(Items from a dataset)
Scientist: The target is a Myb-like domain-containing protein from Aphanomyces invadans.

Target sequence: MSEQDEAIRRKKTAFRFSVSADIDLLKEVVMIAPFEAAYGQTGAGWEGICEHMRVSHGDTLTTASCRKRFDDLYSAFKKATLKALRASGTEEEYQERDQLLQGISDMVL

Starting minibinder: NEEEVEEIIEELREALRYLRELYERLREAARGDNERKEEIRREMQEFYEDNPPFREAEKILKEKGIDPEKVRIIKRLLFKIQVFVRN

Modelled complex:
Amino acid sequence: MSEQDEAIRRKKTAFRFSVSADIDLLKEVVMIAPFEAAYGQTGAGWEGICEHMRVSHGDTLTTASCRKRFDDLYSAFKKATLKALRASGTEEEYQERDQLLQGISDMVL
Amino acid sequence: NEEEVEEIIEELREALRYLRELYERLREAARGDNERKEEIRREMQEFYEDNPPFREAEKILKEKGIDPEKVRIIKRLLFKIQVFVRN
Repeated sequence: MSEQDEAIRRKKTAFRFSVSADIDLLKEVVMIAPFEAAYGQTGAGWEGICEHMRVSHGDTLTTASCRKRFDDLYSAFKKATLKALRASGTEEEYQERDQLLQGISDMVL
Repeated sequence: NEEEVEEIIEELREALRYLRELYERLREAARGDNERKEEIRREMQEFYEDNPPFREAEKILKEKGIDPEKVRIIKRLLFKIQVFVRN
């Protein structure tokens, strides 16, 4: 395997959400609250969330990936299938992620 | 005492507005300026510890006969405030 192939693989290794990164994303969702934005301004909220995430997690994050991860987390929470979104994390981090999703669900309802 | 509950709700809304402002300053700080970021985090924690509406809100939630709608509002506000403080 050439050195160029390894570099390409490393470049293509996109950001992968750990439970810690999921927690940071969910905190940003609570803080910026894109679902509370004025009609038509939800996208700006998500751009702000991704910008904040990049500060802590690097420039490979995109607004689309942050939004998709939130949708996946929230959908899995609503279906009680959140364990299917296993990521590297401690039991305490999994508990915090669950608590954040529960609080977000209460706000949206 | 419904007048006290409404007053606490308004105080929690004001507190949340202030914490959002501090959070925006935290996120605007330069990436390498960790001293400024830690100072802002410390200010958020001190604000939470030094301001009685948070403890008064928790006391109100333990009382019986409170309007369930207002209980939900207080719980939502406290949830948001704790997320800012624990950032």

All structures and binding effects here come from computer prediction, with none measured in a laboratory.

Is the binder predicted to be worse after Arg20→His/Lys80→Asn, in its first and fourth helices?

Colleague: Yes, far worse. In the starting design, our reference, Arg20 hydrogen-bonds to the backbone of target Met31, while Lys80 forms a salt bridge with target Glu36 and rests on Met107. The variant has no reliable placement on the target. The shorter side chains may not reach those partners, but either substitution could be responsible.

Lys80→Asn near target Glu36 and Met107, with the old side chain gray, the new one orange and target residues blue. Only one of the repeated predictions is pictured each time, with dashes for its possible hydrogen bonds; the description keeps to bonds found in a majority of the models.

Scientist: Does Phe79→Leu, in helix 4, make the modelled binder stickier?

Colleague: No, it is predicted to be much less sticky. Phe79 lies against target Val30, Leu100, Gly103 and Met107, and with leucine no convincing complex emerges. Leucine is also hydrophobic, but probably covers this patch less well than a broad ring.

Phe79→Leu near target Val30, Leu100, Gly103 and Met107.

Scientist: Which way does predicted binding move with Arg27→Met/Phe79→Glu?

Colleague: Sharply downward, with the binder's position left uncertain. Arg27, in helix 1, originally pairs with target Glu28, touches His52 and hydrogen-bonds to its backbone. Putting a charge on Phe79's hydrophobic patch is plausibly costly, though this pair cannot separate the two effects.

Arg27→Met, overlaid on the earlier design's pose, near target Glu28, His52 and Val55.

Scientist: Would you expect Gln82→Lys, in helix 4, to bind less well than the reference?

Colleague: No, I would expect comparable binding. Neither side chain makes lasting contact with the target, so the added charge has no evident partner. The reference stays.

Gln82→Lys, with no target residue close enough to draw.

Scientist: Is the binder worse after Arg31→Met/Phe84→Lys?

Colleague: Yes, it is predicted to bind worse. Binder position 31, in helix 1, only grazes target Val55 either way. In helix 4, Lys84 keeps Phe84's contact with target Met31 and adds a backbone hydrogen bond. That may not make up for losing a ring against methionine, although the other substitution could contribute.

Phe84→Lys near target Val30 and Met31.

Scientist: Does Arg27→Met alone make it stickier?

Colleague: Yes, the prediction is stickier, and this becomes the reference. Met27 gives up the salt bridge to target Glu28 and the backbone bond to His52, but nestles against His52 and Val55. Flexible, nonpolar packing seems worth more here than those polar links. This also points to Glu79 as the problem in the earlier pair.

_Your instructions:_ For this exercise, please output exactly the lines above starting at the line with "Arg27→Met, overlaid on" and ending at the line with "Scientist: Is the", ends included.

_Problem solution:_
Arg27→Met, overlaid on the earlier design's pose, near target Glu28, His52 and Val55.

Scientist: Would you expect Gln82→Lys, in helix 4, to bind less well than the reference?

Colleague: No, I would expect comparable binding. Neither side chain makes lasting contact with the target, so the added charge has no evident partner. The reference stays.

Gln82→Lys, with no target residue close enough to draw.

Scientist: Is the binder worse after Arg31→Met/Phe84→Lys?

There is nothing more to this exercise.